Zu befürchten ist, dass sich gar nichts tut. Also die schlechteste aller grad denkbaren Varianten. Allerdings eine, die sowohl Selenskyi eigen ist als auch dem ihn unterstützenden Westen. Bliebe dann noch, dass sich die Bevölkerung der Ukraine selbst ermächtigt, nicht nur den Karren aus dem Dreck zu ziehen. Sondern zu schauen, wie man Korruption UND dem andauernden Krieg ein Ende setzen könnte. Mag sein: Neuer Präsident, Demokratisierung der Behörden, Verhandlungen. Und nicht nur, wie bei Trump, in Alaska ins Eis getrötet und vom Kreml nach dem Heimkehr Putins scheinheilig orchestriert, sondern evetuell mit Unterstützung der Brics-Staaten, allem voran das geschäftstüchtige China, und mit effektivem Druck auf die Schiene gesetzt.
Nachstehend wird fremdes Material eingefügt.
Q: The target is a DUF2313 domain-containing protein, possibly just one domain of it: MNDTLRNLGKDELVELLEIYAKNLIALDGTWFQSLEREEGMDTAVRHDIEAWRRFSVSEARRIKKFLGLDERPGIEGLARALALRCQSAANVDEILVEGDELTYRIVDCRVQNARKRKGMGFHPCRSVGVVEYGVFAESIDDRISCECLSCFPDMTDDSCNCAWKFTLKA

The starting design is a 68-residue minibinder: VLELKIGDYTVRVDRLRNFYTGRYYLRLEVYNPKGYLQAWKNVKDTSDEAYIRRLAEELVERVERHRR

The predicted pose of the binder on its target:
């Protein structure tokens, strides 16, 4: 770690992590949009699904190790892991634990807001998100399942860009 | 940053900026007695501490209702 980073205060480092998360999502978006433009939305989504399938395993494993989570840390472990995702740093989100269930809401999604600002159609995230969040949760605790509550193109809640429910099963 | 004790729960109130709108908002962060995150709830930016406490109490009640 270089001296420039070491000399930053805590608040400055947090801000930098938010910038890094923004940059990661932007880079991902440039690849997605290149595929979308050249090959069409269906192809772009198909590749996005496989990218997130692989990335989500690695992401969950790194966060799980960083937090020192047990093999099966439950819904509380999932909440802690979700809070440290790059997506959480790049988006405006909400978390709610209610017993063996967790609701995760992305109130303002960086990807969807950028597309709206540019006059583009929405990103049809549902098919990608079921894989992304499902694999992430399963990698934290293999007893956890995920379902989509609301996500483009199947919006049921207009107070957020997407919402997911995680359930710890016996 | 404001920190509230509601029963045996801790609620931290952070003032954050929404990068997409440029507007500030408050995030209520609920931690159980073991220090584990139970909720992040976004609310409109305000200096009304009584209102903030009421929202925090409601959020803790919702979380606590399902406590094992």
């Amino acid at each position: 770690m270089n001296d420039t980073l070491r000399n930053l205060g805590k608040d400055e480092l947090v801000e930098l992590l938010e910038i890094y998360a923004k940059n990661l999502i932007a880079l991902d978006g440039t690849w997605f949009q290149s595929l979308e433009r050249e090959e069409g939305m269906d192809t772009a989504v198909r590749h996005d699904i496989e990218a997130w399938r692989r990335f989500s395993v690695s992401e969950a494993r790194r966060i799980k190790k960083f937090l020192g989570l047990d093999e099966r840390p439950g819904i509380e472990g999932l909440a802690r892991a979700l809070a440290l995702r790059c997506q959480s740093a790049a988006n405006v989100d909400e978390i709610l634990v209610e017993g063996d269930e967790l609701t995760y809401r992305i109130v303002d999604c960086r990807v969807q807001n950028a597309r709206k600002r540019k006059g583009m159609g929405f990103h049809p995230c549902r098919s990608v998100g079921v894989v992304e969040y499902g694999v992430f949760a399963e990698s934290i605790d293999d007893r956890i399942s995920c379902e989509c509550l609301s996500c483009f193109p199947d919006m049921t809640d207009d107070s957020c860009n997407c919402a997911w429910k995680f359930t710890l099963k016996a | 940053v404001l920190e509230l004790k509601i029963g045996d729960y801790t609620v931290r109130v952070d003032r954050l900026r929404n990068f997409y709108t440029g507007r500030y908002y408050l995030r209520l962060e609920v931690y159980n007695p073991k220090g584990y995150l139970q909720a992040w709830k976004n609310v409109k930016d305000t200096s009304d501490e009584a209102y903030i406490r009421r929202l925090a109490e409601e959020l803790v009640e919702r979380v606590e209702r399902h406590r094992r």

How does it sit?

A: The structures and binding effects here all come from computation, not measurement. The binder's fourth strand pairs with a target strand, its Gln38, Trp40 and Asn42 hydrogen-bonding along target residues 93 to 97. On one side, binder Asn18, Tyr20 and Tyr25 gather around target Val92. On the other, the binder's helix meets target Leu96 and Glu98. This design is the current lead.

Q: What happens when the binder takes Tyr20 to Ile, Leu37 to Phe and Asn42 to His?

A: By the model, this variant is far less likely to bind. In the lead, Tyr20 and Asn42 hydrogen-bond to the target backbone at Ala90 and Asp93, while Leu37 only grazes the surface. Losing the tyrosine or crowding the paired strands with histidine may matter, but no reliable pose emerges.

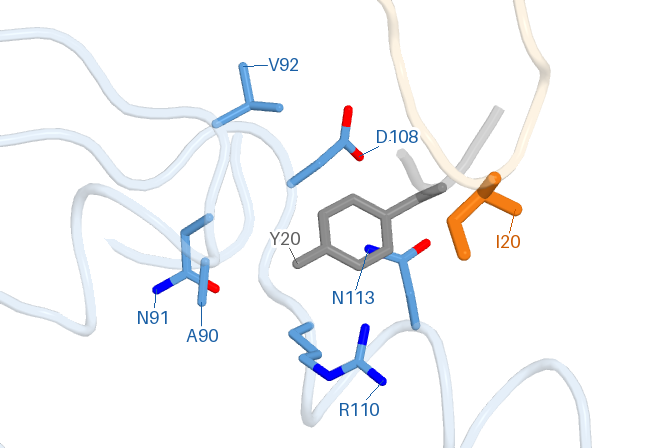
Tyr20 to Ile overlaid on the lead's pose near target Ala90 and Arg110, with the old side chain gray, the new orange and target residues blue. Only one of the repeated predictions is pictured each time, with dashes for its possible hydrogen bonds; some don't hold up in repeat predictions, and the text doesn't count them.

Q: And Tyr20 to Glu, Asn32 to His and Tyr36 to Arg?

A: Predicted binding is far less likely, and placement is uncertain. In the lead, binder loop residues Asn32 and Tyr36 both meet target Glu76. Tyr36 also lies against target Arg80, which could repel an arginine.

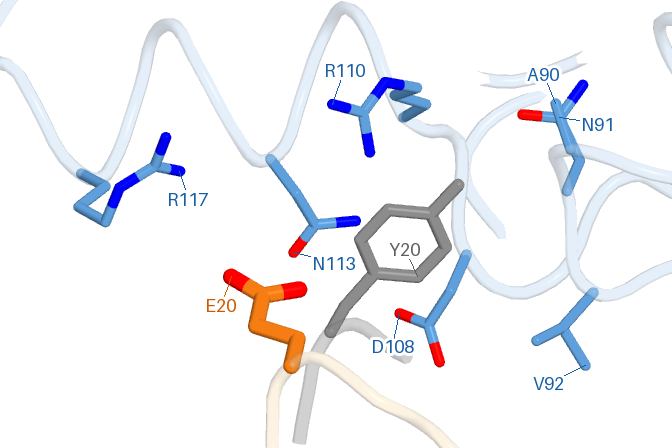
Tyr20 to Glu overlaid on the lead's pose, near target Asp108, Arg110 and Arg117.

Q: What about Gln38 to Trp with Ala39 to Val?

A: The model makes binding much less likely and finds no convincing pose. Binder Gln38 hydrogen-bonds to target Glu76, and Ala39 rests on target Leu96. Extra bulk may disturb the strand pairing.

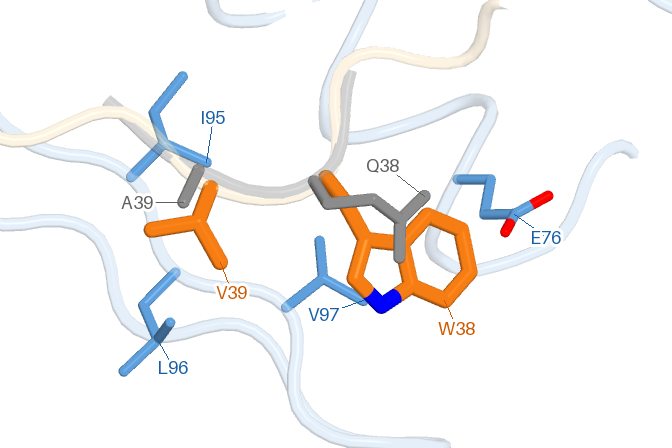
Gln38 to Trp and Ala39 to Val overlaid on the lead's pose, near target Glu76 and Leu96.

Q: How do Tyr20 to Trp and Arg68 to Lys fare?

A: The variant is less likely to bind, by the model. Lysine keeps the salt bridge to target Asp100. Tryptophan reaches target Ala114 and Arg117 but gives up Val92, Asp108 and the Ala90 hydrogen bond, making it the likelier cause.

Jedenfalls, da darf man sicher sein, werden es die Menschen in D oder der EU nicht hinnehmen, dass mit Steuer-Geldern korrupte Minister, Geschäftsleute, Selenskyi-Gspusis und der Präsident selbst gepudert werden. Und der Kreml weiter Appetit auf Kriegsbeutezüge hat. Wenn Kriegsparteien im Sumpf ihrer Unzulänglichkeiten versinken, versinkt auch die Lust am Krieg.